[Recorded data]
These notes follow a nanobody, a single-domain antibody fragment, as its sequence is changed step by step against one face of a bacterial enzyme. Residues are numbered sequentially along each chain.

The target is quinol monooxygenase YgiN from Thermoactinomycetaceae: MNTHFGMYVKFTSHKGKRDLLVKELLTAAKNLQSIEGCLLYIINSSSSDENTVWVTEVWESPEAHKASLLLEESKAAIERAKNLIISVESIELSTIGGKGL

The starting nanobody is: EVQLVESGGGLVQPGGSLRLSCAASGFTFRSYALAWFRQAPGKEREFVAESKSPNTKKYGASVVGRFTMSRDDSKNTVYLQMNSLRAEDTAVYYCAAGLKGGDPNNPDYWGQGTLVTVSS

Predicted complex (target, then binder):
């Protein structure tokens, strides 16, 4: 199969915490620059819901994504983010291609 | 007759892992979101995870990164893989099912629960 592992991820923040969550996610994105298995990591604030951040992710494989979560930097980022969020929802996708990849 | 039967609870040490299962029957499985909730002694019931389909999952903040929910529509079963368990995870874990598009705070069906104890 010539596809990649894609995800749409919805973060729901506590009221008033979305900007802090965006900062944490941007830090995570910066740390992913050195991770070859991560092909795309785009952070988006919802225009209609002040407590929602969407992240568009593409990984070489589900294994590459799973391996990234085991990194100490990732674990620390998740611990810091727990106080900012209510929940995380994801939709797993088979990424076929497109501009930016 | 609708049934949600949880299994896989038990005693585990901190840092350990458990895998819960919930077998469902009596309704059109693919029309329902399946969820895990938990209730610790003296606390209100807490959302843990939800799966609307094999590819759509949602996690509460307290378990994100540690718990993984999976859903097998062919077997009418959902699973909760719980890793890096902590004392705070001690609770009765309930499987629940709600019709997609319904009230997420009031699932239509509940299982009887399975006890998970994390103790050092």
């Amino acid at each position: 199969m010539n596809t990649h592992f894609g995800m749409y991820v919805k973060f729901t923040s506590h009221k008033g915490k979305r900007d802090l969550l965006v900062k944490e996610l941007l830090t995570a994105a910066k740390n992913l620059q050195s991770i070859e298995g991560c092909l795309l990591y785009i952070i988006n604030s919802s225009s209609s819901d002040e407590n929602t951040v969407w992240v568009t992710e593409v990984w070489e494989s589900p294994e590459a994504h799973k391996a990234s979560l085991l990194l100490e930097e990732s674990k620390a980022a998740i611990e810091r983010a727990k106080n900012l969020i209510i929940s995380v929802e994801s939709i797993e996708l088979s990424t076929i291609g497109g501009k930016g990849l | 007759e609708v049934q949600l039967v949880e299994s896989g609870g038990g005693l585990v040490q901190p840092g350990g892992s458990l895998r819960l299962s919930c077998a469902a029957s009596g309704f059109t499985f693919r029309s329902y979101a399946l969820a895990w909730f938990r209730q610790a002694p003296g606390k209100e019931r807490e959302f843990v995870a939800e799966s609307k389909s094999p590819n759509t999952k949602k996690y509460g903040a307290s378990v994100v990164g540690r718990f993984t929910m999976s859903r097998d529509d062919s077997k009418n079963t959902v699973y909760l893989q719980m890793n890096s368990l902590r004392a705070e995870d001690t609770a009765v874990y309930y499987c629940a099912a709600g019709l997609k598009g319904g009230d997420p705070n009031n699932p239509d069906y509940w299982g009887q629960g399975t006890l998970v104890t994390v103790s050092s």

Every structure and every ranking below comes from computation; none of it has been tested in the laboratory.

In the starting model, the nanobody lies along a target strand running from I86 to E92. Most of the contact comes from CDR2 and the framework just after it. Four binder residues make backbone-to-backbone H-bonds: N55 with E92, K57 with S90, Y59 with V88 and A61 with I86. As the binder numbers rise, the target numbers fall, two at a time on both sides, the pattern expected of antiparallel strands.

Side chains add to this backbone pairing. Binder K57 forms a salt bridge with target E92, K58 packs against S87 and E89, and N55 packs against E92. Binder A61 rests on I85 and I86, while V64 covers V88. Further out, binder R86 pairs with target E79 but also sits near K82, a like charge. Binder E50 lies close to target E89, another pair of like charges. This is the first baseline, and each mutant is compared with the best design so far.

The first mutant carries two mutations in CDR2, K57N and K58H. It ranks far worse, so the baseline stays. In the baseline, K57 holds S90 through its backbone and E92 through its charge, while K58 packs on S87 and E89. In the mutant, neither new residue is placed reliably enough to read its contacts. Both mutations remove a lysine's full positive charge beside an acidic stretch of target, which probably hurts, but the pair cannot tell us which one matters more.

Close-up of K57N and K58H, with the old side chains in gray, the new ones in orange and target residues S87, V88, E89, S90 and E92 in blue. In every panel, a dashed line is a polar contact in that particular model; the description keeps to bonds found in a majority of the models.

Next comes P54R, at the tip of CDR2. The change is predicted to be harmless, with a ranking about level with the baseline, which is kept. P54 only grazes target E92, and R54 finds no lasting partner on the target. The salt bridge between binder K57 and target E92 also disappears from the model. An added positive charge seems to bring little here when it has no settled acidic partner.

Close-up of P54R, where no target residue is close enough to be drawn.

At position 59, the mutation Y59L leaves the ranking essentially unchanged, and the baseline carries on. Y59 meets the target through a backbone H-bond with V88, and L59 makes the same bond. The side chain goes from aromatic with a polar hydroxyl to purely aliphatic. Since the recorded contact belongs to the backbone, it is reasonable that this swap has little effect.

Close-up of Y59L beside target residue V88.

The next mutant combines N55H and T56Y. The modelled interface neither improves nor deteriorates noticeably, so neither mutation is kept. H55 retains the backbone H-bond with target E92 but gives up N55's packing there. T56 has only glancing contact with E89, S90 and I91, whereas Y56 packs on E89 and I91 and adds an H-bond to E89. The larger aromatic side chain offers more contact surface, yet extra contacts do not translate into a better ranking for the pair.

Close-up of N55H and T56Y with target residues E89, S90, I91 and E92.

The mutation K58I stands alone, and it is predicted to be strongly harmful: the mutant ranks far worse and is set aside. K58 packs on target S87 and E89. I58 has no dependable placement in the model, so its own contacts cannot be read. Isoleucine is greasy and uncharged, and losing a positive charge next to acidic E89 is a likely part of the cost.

*How to complete this task:*
Each record must be copied out exactly and in full.

*Response for this exercise:*
These notes follow a nanobody, a single-domain antibody fragment, as its sequence is changed step by step against one face of a bacterial enzyme. Residues are numbered sequentially along each chain.

The target is quinol monooxygenase YgiN from Thermoactinomycetaceae: MNTHFGMYVKFTSHKGKRDLLVKELLTAAKNLQSIEGCLLYIINSSSSDENTVWVTEVWESPEAHKASLLLEESKAAIERAKNLIISVESIELSTIGGKGL

The starting nanobody is: EVQLVESGGGLVQPGGSLRLSCAASGFTFRSYALAWFRQAPGKEREFVAESKSPNTKKYGASVVGRFTMSRDDSKNTVYLQMNSLRAEDTAVYYCAAGLKGGDPNNPDYWGQGTLVTVSS

Predicted complex (target, then binder):
């Protein structure tokens, strides 16, 4: 199969915490620059819901994504983010291609 | 007759892992979101995870990164893989099912629960 592992991820923040969550996610994105298995990591604030951040992710494989979560930097980022969020929802996708990849 | 039967609870040490299962029957499985909730002694019931389909999952903040929910529509079963368990995870874990598009705070069906104890 010539596809990649894609995800749409919805973060729901506590009221008033979305900007802090965006900062944490941007830090995570910066740390992913050195991770070859991560092909795309785009952070988006919802225009209609002040407590929602969407992240568009593409990984070489589900294994590459799973391996990234085991990194100490990732674990620390998740611990810091727990106080900012209510929940995380994801939709797993088979990424076929497109501009930016 | 609708049934949600949880299994896989038990005693585990901190840092350990458990895998819960919930077998469902009596309704059109693919029309329902399946969820895990938990209730610790003296606390209100807490959302843990939800799966609307094999590819759509949602996690509460307290378990994100540690718990993984999976859903097998062919077997009418959902699973909760719980890793890096902590004392705070001690609770009765309930499987629940709600019709997609319904009230997420009031699932239509509940299982009887399975006890998970994390103790050092």
């Amino acid at each position: 199969m010539n596809t990649h592992f894609g995800m749409y991820v919805k973060f729901t923040s506590h009221k008033g915490k979305r900007d802090l969550l965006v900062k944490e996610l941007l830090t995570a994105a910066k740390n992913l620059q050195s991770i070859e298995g991560c092909l795309l990591y785009i952070i988006n604030s919802s225009s209609s819901d002040e407590n929602t951040v969407w992240v568009t992710e593409v990984w070489e494989s589900p294994e590459a994504h799973k391996a990234s979560l085991l990194l100490e930097e990732s674990k620390a980022a998740i611990e810091r983010a727990k106080n900012l969020i209510i929940s995380v929802e994801s939709i797993e996708l088979s990424t076929i291609g497109g501009k930016g990849l | 007759e609708v049934q949600l039967v949880e299994s896989g609870g038990g005693l585990v040490q901190p840092g350990g892992s458990l895998r819960l299962s919930c077998a469902a029957s009596g309704f059109t499985f693919r029309s329902y979101a399946l969820a895990w909730f938990r209730q610790a002694p003296g606390k209100e019931r807490e959302f843990v995870a939800e799966s609307k389909s094999p590819n759509t999952k949602k996690y509460g903040a307290s378990v994100v990164g540690r718990f993984t929910m999976s859903r097998d529509d062919s077997k009418n079963t959902v699973y909760l893989q719980m890793n890096s368990l902590r004392a705070e995870d001690t609770a009765v874990y309930y499987c629940a099912a709600g019709l997609k598009g319904g009230d997420p705070n009031n699932p239509d069906y509940w299982g009887q629960g399975t006890l998970v104890t994390v103790s050092s």

Every structure and every ranking below comes from computation; none of it has been tested in the laboratory.

In the starting model, the nanobody lies along a target strand running from I86 to E92. Most of the contact comes from CDR2 and the framework just after it. Four binder residues make backbone-to-backbone H-bonds: N55 with E92, K57 with S90, Y59 with V88 and A61 with I86. As the binder numbers rise, the target numbers fall, two at a time on both sides, the pattern expected of antiparallel strands.

Side chains add to this backbone pairing. Binder K57 forms a salt bridge with target E92, K58 packs against S87 and E89, and N55 packs against E92. Binder A61 rests on I85 and I86, while V64 covers V88. Further out, binder R86 pairs with target E79 but also sits near K82, a like charge. Binder E50 lies close to target E89, another pair of like charges. This is the first baseline, and each mutant is compared with the best design so far.

The first mutant carries two mutations in CDR2, K57N and K58H. It ranks far worse, so the baseline stays. In the baseline, K57 holds S90 through its backbone and E92 through its charge, while K58 packs on S87 and E89. In the mutant, neither new residue is placed reliably enough to read its contacts. Both mutations remove a lysine's full positive charge beside an acidic stretch of target, which probably hurts, but the pair cannot tell us which one matters more.

Close-up of K57N and K58H, with the old side chains in gray, the new ones in orange and target residues S87, V88, E89, S90 and E92 in blue. In every panel, a dashed line is a polar contact in that particular model; the description keeps to bonds found in a majority of the models.

Next comes P54R, at the tip of CDR2. The change is predicted to be harmless, with a ranking about level with the baseline, which is kept. P54 only grazes target E92, and R54 finds no lasting partner on the target. The salt bridge between binder K57 and target E92 also disappears from the model. An added positive charge seems to bring little here when it has no settled acidic partner.

Close-up of P54R, where no target residue is close enough to be drawn.

At position 59, the mutation Y59L leaves the ranking essentially unchanged, and the baseline carries on. Y59 meets the target through a backbone H-bond with V88, and L59 makes the same bond. The side chain goes from aromatic with a polar hydroxyl to purely aliphatic. Since the recorded contact belongs to the backbone, it is reasonable that this swap has little effect.

Close-up of Y59L beside target residue V88.

The next mutant combines N55H and T56Y. The modelled interface neither improves nor deteriorates noticeably, so neither mutation is kept. H55 retains the backbone H-bond with target E92 but gives up N55's packing there. T56 has only glancing contact with E89, S90 and I91, whereas Y56 packs on E89 and I91 and adds an H-bond to E89. The larger aromatic side chain offers more contact surface, yet extra contacts do not translate into a better ranking for the pair.

Close-up of N55H and T56Y with target residues E89, S90, I91 and E92.

The mutation K58I stands alone, and it is predicted to be strongly harmful: the mutant ranks far worse and is set aside. K58 packs on target S87 and E89. I58 has no dependable placement in the model, so its own contacts cannot be read. Isoleucine is greasy and uncharged, and losing a positive charge next to acidic E89 is a likely part of the cost.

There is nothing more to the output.